La province du Barrois à l’occident de la Lorraine, se divisait en Barrois-Mouvant et en Barrois—non-Mouvant : le premier sous le ressort du parlement de Paris, et le second sous le ressort de la Cour souveraine de Lorraine.
Quant aux terres de Vaudémont, enclavées dans la partie méridionale de la Lorraine-Propre, elles furent, dès l’année 1071, érigées en Comté, en faveur de Gérard, frère de Thierri, et réunies au duché de Lorraine sous René II, fils de Ferri de Vaudémont, appelé à la couronne en 1473, à la mort de Nicolas d’Anjou (1).

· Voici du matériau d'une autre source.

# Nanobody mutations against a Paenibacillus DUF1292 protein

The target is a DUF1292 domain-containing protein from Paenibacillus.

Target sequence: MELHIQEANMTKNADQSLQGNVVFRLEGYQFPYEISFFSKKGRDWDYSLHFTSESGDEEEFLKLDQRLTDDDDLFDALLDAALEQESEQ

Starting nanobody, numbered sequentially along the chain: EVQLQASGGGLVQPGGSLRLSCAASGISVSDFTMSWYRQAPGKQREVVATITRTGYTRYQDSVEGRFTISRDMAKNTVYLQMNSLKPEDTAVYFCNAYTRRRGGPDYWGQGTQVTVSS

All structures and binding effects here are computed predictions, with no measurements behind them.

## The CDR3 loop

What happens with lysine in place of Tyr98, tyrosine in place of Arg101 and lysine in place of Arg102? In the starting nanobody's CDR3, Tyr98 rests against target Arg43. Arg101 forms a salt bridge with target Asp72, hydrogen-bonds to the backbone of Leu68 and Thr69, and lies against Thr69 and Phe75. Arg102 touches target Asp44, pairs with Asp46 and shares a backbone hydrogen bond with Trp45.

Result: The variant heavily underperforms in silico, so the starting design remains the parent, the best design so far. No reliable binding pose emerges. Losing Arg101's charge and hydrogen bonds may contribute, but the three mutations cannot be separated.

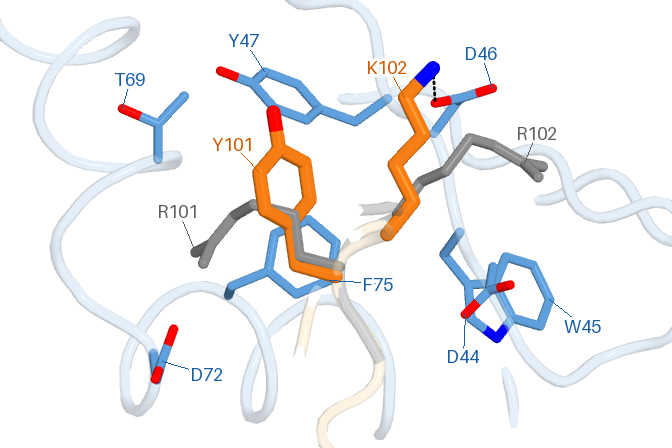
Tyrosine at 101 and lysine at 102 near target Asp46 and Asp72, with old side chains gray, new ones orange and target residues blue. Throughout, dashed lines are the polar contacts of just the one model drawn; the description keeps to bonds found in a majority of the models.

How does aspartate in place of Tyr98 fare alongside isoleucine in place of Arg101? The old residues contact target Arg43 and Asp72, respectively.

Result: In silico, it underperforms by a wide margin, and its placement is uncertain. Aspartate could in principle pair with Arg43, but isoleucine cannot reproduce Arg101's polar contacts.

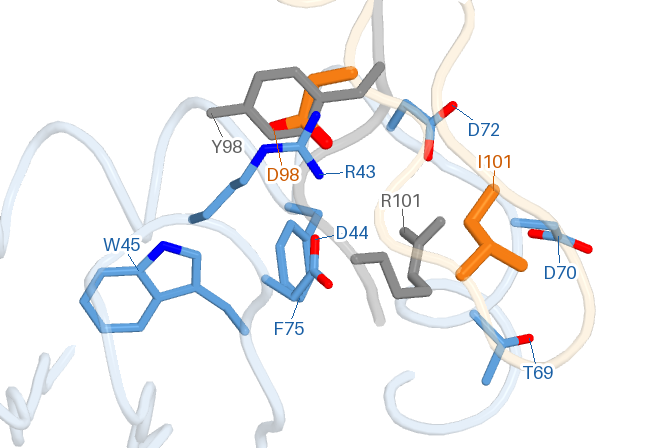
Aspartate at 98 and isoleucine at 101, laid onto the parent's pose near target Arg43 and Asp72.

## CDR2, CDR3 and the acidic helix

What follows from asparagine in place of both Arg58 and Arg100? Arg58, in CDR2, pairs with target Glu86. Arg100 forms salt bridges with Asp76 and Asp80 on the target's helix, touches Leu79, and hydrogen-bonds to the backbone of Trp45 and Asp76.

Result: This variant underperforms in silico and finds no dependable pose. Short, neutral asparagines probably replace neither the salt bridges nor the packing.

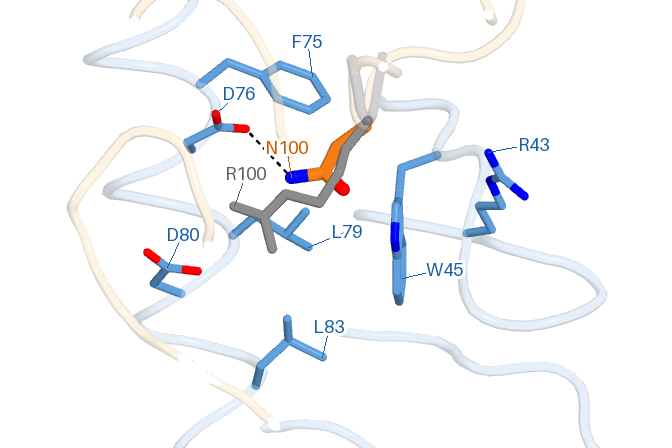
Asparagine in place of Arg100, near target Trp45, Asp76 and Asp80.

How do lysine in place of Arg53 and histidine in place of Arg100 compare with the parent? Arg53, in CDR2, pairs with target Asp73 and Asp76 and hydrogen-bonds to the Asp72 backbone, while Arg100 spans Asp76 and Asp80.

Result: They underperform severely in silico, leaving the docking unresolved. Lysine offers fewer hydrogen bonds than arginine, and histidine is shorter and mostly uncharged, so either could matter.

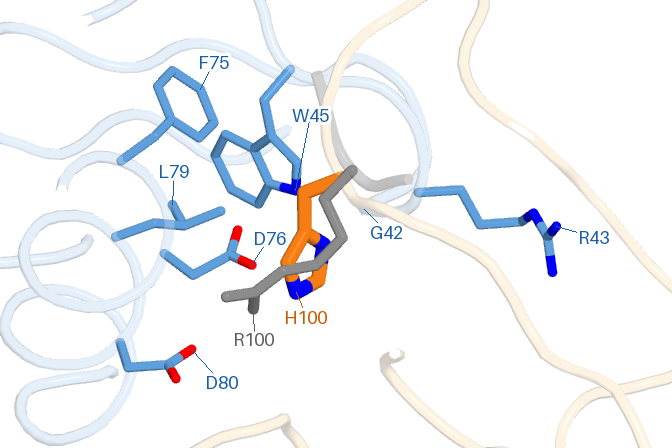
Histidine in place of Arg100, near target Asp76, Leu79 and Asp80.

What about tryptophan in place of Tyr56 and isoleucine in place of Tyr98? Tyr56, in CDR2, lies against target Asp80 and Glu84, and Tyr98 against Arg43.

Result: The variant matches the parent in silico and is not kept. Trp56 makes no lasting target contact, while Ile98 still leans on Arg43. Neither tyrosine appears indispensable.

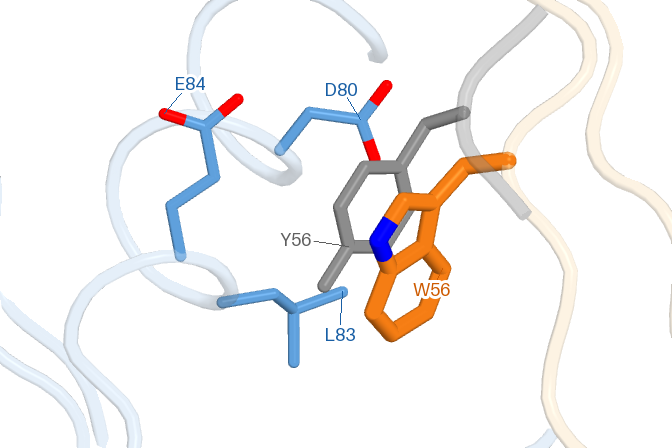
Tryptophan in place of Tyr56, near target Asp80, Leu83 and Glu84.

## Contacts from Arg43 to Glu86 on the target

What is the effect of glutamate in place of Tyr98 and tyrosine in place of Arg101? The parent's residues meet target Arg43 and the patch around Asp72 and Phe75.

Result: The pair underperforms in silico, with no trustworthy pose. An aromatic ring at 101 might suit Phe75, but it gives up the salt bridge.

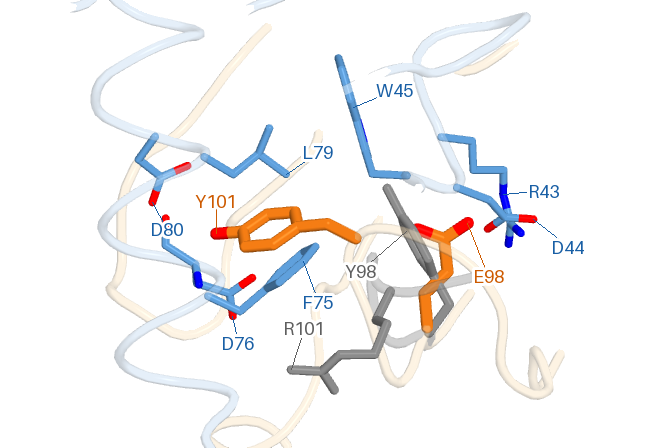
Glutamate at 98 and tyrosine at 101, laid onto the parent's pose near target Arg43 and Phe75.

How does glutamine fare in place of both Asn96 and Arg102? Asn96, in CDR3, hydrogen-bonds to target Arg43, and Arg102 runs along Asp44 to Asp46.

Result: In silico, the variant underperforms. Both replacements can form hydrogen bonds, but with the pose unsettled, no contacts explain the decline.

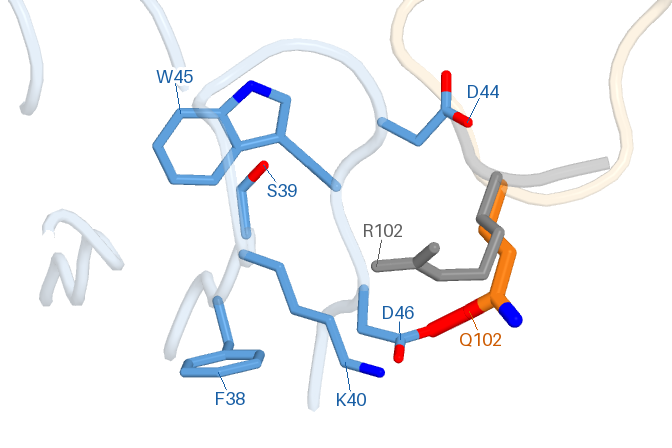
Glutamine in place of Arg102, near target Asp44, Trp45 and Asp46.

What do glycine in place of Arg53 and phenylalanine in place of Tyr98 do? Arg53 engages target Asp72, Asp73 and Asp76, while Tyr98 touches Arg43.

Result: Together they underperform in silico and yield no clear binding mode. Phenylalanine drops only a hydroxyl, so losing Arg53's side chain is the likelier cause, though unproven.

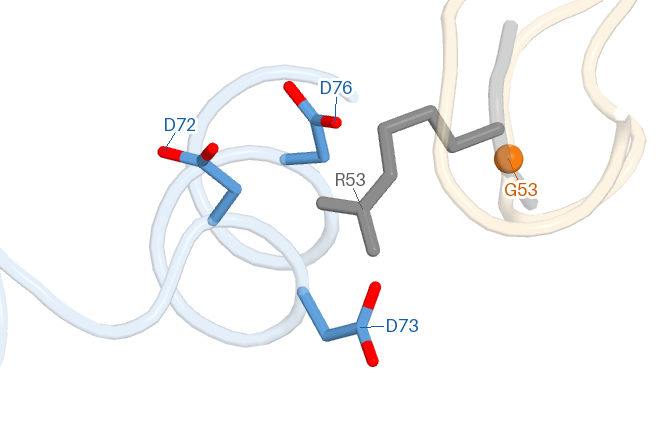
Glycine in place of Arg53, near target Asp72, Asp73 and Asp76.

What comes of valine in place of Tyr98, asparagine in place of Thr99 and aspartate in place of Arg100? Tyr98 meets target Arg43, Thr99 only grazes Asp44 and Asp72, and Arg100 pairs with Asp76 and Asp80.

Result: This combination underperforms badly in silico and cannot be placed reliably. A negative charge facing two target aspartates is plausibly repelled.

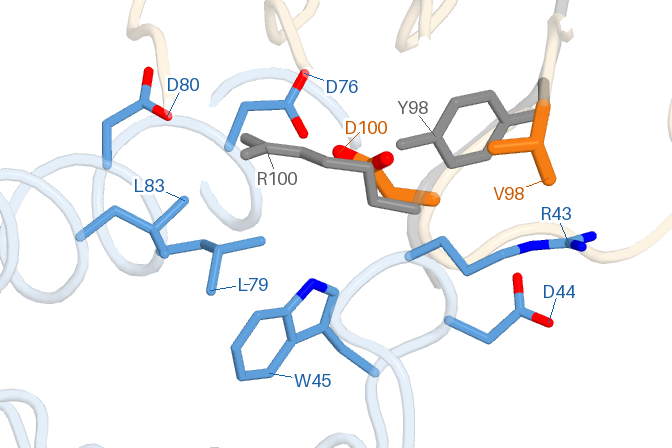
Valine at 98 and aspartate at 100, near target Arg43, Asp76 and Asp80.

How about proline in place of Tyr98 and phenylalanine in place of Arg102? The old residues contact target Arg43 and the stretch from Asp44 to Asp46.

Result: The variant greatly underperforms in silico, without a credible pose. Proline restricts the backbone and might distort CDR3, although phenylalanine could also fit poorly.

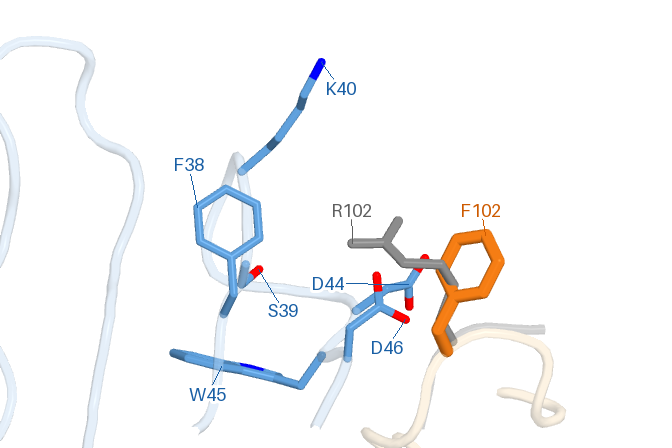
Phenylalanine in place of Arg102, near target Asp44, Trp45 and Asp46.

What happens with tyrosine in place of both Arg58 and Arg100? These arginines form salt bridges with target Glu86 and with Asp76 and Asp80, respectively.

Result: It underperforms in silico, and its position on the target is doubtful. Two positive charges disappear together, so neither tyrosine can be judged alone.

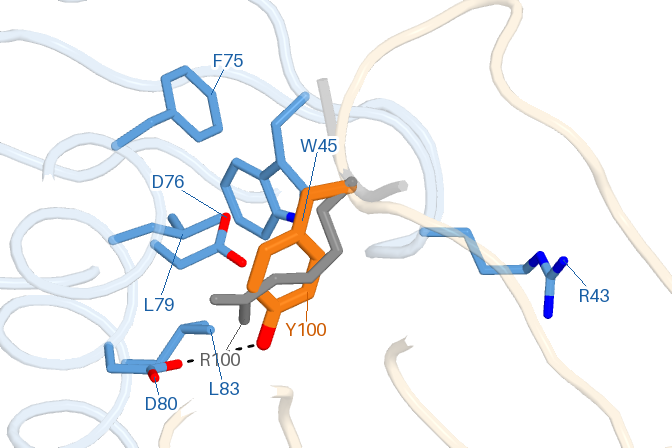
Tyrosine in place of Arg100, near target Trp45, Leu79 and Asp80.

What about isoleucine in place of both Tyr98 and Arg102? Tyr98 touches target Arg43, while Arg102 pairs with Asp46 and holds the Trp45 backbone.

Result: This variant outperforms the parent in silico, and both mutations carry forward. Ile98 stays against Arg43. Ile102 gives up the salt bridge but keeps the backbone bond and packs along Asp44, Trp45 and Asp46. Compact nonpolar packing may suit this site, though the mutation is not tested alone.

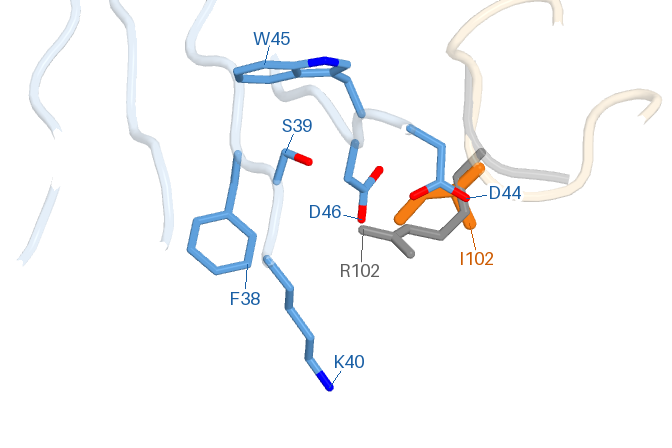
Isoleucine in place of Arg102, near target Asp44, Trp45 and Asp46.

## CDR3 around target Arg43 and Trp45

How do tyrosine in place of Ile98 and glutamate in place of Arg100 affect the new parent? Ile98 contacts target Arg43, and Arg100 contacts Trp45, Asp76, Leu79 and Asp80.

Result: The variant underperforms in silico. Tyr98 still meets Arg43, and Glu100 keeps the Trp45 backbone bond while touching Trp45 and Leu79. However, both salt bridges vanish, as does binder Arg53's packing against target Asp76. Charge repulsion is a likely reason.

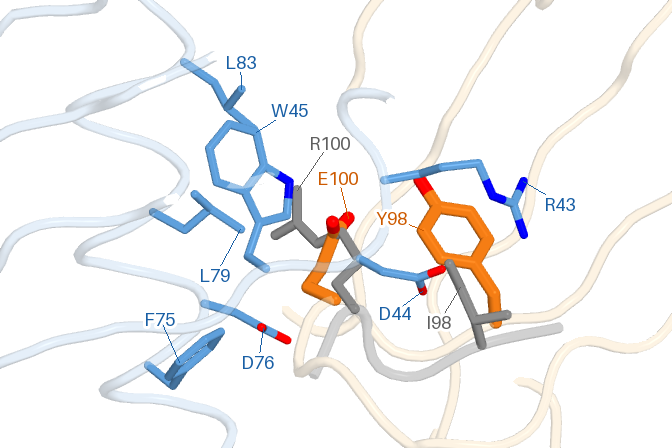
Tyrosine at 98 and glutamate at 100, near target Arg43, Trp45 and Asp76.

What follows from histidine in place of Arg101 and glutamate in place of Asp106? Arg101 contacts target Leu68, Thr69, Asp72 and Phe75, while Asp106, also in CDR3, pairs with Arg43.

(1) Sous nos derniers ducs, la Lorraine et le Barrois étaient gouvernés par les ordonnances du souverain, par la jurisprudence des tribunaux supérieurs et par différentes coutumes. On appelait coutume la loi qui réglait les droits des habitans pour lesquels elle avait été établie: elle tirait son origine et des lois introduites par les Romains, et des usages que les Gaulois suivaient lors du l’invasion de ces peuples : la conquête; du Francs ne les abolirent point. Quant à la différence que l'on remarque entre ces coutumes, elle porte sur quelque diversité que les produits de la terre et les rapport; avec les peuplades voisines mettaient entre elles. On doit à la révolution la suppression de cette multitude de règles différentes, et le bienfait de les avoir remplacées par un code de lois uniforme pour tout le royaume.
Les Trois-Evêchés avaient leur siége respectif à Metz, Toul et Verdun: les évêques étaient suffragans1 de l’électeur de Trêves2.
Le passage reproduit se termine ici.